**Directions for this task**
Your answer should consist of every line from the records that holds the string "position".

+++ Records for this task +++

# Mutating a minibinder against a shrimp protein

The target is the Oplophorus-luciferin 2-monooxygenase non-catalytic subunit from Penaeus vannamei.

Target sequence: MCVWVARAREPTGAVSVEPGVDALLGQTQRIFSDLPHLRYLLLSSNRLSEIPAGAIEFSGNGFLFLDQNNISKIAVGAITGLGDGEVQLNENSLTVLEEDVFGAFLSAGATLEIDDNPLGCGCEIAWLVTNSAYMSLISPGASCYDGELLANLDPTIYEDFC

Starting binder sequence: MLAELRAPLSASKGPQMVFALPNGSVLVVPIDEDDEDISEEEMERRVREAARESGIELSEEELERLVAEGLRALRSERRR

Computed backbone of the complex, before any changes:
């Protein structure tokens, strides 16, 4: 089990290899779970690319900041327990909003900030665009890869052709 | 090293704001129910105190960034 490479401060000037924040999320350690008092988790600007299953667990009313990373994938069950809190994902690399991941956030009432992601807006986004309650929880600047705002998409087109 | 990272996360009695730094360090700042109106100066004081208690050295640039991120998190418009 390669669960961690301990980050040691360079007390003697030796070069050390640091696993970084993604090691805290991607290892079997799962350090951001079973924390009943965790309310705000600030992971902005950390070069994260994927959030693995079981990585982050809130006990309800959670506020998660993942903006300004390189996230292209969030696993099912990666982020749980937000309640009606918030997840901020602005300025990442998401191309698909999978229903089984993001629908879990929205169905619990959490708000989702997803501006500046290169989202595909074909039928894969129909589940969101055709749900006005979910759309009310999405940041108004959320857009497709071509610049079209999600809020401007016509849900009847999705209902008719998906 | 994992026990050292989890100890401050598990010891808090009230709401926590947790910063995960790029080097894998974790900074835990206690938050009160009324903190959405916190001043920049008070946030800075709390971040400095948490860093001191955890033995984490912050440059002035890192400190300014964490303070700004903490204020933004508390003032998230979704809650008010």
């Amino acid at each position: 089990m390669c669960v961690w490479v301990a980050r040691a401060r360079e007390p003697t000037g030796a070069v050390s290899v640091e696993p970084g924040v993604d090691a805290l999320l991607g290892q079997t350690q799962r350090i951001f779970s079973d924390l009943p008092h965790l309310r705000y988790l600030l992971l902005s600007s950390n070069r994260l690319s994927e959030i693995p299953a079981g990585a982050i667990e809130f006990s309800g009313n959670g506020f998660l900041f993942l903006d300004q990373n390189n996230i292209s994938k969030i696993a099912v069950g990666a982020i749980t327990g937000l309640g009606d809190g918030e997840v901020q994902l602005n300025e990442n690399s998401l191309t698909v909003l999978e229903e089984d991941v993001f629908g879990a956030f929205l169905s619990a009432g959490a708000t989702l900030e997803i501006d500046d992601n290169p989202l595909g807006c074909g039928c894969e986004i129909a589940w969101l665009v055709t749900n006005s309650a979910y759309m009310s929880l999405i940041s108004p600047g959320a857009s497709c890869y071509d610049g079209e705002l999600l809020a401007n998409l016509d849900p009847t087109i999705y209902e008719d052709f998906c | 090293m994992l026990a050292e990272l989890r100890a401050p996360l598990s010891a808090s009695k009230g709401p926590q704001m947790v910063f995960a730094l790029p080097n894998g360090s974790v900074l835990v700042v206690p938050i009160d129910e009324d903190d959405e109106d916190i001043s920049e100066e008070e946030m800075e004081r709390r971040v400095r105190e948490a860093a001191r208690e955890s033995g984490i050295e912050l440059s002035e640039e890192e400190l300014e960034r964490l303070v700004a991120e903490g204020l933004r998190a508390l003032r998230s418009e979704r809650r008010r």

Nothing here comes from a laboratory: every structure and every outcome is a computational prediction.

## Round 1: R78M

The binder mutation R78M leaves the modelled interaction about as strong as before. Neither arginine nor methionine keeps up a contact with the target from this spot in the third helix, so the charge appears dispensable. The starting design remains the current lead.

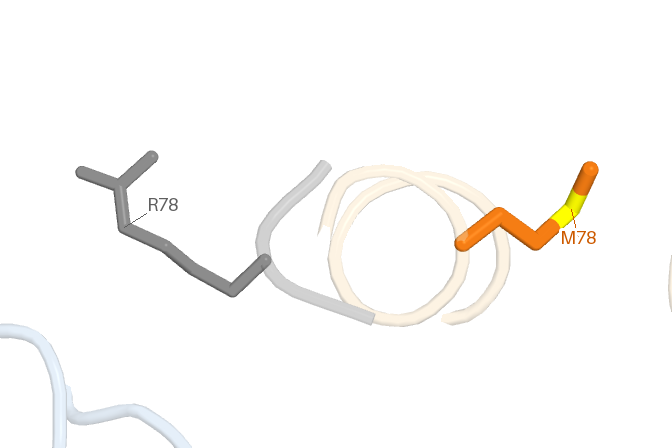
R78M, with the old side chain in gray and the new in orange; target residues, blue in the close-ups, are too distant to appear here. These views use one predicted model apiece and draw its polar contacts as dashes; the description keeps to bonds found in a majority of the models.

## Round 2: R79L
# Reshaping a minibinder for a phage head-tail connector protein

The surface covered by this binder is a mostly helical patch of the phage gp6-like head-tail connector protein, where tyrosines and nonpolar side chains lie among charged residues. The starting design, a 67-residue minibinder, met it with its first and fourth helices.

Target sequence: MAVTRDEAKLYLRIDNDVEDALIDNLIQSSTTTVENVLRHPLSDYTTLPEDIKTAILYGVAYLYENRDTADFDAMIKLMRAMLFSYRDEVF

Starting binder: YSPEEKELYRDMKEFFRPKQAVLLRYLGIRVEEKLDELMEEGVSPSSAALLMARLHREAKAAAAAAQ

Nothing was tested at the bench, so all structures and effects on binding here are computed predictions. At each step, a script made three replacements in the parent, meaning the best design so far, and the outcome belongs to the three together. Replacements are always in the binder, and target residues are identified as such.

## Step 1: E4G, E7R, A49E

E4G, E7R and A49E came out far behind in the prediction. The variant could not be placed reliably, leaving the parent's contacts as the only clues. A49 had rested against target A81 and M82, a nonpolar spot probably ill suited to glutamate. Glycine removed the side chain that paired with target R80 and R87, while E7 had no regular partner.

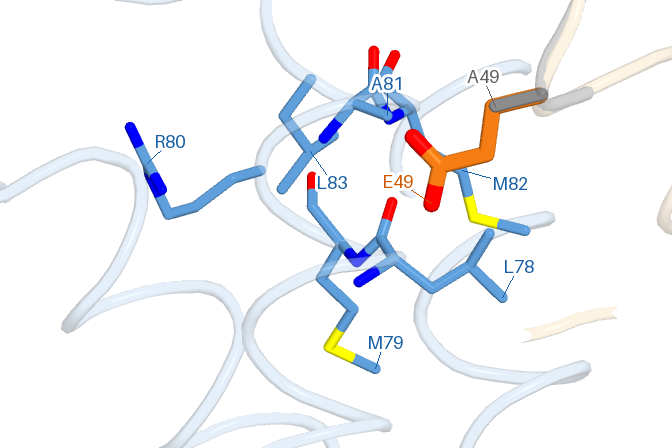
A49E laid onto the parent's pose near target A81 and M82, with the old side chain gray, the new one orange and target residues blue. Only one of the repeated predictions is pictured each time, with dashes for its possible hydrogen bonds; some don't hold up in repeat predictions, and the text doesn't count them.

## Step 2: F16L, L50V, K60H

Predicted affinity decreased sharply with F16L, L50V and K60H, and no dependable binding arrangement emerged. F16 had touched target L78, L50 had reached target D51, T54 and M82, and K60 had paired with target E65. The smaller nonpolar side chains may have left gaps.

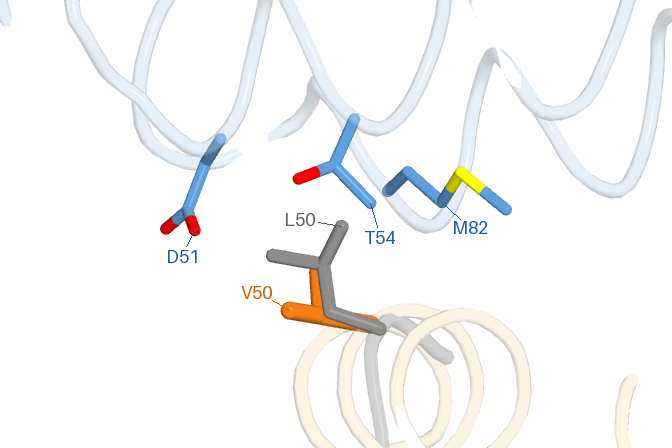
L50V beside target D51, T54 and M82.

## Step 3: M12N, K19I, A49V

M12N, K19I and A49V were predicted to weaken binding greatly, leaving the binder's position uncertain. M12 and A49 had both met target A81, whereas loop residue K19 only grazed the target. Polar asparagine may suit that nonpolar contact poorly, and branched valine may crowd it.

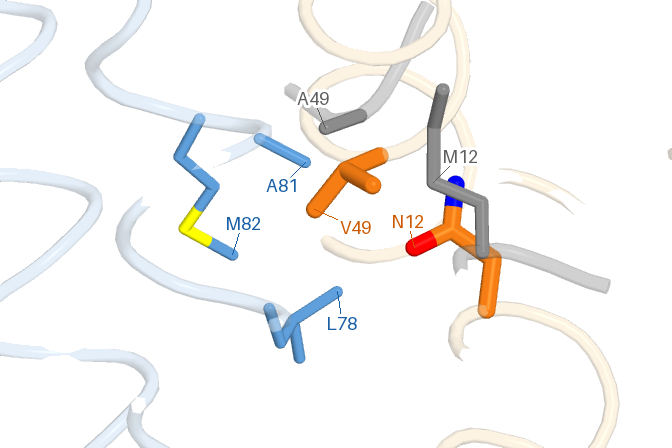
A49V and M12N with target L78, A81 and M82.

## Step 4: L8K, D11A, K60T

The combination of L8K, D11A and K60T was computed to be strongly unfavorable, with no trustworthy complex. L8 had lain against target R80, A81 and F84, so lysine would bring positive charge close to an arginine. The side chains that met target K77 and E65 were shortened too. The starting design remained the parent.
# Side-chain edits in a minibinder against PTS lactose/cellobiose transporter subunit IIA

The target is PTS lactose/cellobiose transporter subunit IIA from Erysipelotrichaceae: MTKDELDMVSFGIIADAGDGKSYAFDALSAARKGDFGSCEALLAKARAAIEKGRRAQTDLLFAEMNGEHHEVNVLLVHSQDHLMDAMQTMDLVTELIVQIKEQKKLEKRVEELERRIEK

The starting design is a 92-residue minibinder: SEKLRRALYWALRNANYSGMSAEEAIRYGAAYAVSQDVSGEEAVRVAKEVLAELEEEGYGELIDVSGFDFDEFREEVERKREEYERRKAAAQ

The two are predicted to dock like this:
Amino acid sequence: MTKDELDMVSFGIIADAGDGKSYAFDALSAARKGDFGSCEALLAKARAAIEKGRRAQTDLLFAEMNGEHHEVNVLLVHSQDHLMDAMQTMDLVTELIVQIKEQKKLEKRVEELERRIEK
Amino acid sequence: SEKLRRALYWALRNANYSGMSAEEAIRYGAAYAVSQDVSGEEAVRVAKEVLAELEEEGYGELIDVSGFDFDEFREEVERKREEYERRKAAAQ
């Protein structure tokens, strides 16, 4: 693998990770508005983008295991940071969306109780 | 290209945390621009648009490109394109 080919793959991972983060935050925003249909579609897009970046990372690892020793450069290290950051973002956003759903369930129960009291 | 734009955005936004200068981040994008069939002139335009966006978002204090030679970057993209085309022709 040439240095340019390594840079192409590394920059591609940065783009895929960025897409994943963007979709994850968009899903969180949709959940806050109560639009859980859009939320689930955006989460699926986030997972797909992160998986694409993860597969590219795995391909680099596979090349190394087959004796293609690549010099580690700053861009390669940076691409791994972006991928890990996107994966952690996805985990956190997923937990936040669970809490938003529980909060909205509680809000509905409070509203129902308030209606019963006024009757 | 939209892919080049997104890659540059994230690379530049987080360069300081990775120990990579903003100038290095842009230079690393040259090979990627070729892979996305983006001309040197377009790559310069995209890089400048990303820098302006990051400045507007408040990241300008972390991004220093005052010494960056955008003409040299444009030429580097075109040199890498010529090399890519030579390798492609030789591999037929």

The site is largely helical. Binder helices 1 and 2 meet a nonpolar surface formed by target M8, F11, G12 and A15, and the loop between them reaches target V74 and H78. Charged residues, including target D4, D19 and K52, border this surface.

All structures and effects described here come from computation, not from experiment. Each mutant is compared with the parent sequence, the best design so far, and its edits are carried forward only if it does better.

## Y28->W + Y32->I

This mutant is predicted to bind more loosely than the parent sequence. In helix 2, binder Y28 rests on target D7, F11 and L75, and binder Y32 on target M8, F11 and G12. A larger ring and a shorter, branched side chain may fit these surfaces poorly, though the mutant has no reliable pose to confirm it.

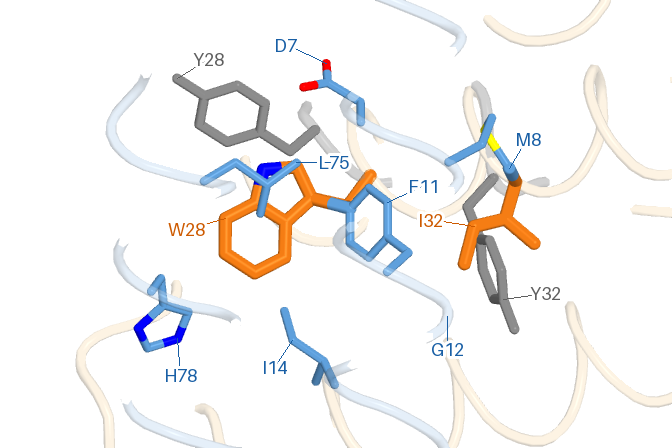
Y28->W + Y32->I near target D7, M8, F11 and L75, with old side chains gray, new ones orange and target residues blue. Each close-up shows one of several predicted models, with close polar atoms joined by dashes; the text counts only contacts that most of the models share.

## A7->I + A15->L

+++

**Task response**
């Amino acid at each position: 089990m390669c669960v961690w490479v301990a980050r040691a401060r360079e007390p003697t000037g030796a070069v050390s290899v640091e696993p970084g924040v993604d090691a805290l999320l991607g290892q079997t350690q799962r350090i951001f779970s079973d924390l009943p008092h965790l309310r705000y988790l600030l992971l902005s600007s950390n070069r994260l690319s994927e959030i693995p299953a079981g990585a982050i667990e809130f006990s309800g009313n959670g506020f998660l900041f993942l903006d300004q990373n390189n996230i292209s994938k969030i696993a099912v069950g990666a982020i749980t327990g937000l309640g009606d809190g918030e997840v901020q994902l602005n300025e990442n690399s998401l191309t698909v909003l999978e229903e089984d991941v993001f629908g879990a956030f929205l169905s619990a009432g959490a708000t989702l900030e997803i501006d500046d992601n290169p989202l595909g807006c074909g039928c894969e986004i129909a589940w969101l665009v055709t749900n006005s309650a979910y759309m009310s929880l999405i940041s108004p600047g959320a857009s497709c890869y071509d610049g079209e705002l999600l809020a401007n998409l016509d849900p009847t087109i999705y209902e008719d052709f998906c | 090293m994992l026990a050292e990272l989890r100890a401050p996360l598990s010891a808090s009695k009230g709401p926590q704001m947790v910063f995960a730094l790029p080097n894998g360090s974790v900074l835990v700042v206690p938050i009160d129910e009324d903190d959405e109106d916190i001043s920049e100066e008070e946030m800075e004081r709390r971040v400095r105190e948490a860093a001191r208690e955890s033995g984490i050295e912050l440059s002035e640039e890192e400190l300014e960034r964490l303070v700004a991120e903490g204020l933004r998190a508390l003032r998230s418009e979704r809650r008010r």
M12N, K19I and A49V were predicted to weaken binding greatly, leaving the binder's position uncertain. M12 and A49 had both met target A81, whereas loop residue K19 only grazed the target. Polar asparagine may suit that nonpolar contact poorly, and branched valine may crowd it.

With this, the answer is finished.